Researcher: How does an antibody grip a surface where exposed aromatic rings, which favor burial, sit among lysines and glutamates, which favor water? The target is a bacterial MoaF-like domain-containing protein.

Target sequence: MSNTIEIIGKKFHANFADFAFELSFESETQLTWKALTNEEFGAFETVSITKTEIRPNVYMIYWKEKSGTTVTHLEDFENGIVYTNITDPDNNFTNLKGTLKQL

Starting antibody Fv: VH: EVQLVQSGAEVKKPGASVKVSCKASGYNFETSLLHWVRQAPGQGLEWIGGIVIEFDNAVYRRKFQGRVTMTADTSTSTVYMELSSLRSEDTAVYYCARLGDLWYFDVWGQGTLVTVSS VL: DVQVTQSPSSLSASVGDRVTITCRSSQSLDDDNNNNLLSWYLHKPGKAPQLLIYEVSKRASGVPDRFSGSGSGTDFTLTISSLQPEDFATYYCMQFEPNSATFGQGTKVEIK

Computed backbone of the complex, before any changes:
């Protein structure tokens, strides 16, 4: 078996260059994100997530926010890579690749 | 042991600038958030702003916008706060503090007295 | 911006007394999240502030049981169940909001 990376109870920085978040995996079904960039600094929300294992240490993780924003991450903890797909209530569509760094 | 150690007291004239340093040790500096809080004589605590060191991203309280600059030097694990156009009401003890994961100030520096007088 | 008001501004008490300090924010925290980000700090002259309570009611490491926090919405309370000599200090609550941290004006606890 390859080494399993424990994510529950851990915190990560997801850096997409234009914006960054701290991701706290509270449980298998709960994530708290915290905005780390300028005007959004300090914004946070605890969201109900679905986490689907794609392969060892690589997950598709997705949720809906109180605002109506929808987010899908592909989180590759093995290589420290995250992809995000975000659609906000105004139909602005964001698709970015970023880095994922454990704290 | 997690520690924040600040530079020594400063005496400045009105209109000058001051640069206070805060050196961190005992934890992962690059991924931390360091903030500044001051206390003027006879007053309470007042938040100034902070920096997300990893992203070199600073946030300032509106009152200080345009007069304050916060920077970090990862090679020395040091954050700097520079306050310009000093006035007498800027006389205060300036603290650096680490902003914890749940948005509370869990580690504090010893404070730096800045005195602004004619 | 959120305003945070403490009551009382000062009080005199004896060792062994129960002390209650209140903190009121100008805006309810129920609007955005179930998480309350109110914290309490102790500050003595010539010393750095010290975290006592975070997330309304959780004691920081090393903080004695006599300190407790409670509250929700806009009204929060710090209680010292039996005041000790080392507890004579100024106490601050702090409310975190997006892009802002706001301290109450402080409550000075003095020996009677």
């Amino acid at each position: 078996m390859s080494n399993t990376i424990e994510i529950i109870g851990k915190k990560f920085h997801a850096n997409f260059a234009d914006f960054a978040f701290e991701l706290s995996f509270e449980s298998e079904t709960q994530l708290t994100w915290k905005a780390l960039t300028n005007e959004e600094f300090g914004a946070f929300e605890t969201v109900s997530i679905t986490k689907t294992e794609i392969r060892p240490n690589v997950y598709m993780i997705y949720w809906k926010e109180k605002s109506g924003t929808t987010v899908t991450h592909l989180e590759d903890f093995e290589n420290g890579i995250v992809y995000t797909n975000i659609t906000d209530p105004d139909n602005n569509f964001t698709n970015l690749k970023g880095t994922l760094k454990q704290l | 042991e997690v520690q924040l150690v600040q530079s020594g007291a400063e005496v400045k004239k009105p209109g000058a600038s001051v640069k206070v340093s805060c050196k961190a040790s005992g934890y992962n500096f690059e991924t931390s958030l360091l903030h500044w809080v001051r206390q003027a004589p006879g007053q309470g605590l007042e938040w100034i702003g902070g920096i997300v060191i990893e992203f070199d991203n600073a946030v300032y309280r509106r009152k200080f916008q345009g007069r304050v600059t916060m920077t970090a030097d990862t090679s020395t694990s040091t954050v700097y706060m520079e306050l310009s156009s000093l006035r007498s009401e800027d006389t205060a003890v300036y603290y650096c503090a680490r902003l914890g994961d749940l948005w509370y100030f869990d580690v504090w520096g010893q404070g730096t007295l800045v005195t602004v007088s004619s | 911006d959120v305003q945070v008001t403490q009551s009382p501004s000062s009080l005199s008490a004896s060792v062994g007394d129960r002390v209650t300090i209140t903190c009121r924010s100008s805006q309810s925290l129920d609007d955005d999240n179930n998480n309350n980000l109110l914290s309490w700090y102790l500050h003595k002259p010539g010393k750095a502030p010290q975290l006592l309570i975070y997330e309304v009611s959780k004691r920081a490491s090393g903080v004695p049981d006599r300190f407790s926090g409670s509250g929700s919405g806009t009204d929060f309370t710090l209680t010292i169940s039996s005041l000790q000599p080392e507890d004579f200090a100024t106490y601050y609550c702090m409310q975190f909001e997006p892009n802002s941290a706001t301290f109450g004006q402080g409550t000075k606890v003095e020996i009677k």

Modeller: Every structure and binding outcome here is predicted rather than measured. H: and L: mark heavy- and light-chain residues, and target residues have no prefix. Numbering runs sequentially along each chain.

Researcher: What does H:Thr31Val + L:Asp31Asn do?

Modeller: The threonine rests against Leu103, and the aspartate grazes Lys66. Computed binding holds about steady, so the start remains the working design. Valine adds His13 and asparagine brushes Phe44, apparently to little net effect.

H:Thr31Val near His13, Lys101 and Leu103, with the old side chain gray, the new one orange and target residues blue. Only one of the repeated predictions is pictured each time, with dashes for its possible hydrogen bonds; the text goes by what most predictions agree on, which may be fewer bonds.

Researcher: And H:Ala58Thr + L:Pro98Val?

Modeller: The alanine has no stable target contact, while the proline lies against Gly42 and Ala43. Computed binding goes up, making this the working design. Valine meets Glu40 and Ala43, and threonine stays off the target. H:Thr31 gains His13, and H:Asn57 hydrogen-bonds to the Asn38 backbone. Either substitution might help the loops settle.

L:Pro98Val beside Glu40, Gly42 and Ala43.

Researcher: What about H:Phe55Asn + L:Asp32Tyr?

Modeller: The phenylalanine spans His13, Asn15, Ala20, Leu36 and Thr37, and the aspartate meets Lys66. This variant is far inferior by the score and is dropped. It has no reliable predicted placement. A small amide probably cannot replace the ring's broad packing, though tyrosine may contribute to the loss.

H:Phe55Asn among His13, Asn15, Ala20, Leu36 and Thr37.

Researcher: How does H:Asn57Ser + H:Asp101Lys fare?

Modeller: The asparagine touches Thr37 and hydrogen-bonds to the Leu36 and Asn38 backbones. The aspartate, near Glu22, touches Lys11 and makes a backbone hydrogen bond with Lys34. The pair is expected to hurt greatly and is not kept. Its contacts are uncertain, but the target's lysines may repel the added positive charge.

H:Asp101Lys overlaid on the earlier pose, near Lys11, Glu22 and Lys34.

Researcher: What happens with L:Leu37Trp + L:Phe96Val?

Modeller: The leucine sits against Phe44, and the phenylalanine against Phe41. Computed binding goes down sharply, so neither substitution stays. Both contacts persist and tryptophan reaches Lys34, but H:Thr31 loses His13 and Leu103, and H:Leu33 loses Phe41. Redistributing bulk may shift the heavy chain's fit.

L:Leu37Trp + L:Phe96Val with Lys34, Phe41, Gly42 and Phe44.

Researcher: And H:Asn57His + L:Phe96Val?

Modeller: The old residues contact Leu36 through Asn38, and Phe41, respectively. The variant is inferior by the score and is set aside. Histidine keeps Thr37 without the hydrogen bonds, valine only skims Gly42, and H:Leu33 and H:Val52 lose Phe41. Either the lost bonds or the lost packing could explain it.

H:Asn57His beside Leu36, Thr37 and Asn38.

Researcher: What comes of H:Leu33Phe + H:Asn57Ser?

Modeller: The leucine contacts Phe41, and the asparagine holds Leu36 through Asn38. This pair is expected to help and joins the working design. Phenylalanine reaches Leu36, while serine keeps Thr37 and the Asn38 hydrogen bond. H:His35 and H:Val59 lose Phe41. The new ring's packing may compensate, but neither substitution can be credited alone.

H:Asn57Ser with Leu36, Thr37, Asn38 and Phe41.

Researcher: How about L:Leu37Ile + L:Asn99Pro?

Activity: For this exercise, output exactly the lines above from the line with "H:Thr31Val near His13, Lys101" to the line with "H:Asp101Lys overlaid on", counting both, and leave out the rest.

Finished exercise:
H:Thr31Val near His13, Lys101 and Leu103, with the old side chain gray, the new one orange and target residues blue. Only one of the repeated predictions is pictured each time, with dashes for its possible hydrogen bonds; the text goes by what most predictions agree on, which may be fewer bonds.

Researcher: And H:Ala58Thr + L:Pro98Val?

Modeller: The alanine has no stable target contact, while the proline lies against Gly42 and Ala43. Computed binding goes up, making this the working design. Valine meets Glu40 and Ala43, and threonine stays off the target. H:Thr31 gains His13, and H:Asn57 hydrogen-bonds to the Asn38 backbone. Either substitution might help the loops settle.

L:Pro98Val beside Glu40, Gly42 and Ala43.

Researcher: What about H:Phe55Asn + L:Asp32Tyr?

Modeller: The phenylalanine spans His13, Asn15, Ala20, Leu36 and Thr37, and the aspartate meets Lys66. This variant is far inferior by the score and is dropped. It has no reliable predicted placement. A small amide probably cannot replace the ring's broad packing, though tyrosine may contribute to the loss.

H:Phe55Asn among His13, Asn15, Ala20, Leu36 and Thr37.

Researcher: How does H:Asn57Ser + H:Asp101Lys fare?

Modeller: The asparagine touches Thr37 and hydrogen-bonds to the Leu36 and Asn38 backbones. The aspartate, near Glu22, touches Lys11 and makes a backbone hydrogen bond with Lys34. The pair is expected to hurt greatly and is not kept. Its contacts are uncertain, but the target's lysines may repel the added positive charge.

H:Asp101Lys overlaid on the earlier pose, near Lys11, Glu22 and Lys34.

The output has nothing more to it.